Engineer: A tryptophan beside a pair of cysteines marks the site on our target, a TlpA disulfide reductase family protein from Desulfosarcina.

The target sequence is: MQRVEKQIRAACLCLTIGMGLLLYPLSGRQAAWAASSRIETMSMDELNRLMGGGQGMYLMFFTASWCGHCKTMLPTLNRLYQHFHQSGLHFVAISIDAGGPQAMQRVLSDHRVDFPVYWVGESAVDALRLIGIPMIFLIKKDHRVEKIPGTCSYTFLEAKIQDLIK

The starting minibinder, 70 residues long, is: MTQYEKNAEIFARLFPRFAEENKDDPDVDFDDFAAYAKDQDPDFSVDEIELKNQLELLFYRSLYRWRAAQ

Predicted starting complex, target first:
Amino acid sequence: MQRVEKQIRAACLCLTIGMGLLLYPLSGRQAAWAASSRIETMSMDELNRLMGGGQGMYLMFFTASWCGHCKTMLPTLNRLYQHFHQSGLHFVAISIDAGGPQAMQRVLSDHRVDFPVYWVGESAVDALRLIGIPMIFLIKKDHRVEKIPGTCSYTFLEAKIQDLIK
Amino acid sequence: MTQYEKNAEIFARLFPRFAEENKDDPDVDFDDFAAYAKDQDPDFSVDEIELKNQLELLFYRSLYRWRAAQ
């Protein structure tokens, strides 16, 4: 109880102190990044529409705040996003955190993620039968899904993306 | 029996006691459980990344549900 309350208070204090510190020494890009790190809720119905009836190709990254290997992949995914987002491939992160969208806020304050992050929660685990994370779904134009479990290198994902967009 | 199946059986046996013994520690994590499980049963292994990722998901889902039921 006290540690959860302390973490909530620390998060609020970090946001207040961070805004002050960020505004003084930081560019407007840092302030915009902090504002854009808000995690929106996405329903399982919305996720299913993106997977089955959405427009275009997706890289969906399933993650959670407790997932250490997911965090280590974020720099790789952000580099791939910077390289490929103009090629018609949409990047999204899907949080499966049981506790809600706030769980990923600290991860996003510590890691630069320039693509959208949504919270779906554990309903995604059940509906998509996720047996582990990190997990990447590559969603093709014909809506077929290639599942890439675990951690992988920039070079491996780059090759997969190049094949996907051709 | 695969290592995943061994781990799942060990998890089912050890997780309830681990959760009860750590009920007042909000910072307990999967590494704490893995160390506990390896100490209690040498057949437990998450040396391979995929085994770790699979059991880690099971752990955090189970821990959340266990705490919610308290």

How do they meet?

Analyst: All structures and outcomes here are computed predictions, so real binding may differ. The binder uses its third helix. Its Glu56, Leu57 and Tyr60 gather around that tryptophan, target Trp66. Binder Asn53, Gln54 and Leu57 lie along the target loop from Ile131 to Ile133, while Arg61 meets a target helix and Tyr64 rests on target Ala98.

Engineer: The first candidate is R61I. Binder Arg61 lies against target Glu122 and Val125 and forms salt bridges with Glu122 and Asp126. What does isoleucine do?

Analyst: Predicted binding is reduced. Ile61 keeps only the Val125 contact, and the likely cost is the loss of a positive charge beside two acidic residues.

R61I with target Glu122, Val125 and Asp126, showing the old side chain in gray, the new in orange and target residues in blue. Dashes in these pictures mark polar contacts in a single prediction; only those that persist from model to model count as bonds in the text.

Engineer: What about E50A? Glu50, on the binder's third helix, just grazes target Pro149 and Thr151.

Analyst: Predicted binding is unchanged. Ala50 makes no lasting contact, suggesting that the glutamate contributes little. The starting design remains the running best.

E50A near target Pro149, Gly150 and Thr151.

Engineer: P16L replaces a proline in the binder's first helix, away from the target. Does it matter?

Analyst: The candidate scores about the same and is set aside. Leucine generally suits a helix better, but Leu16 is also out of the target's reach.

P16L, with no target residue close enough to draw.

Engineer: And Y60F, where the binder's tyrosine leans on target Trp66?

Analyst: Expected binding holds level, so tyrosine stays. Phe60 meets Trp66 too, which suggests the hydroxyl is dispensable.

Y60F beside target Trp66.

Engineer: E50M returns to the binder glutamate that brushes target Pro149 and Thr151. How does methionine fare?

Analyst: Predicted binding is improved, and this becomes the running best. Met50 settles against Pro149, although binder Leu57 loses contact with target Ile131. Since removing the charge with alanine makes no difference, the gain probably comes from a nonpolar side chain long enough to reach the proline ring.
================
■ EXERCISE DETAILS
Show each line in the entries that holds the string "enough".

■ ANSWER FOR THIS EXERCISE
P16L, with no target residue close enough to draw.
Analyst: Predicted binding is improved, and this becomes the running best. Met50 settles against Pro149, although binder Leu57 loses contact with target Ile131. Since removing the charge with alanine makes no difference, the gain probably comes from a nonpolar side chain long enough to reach the proline ring.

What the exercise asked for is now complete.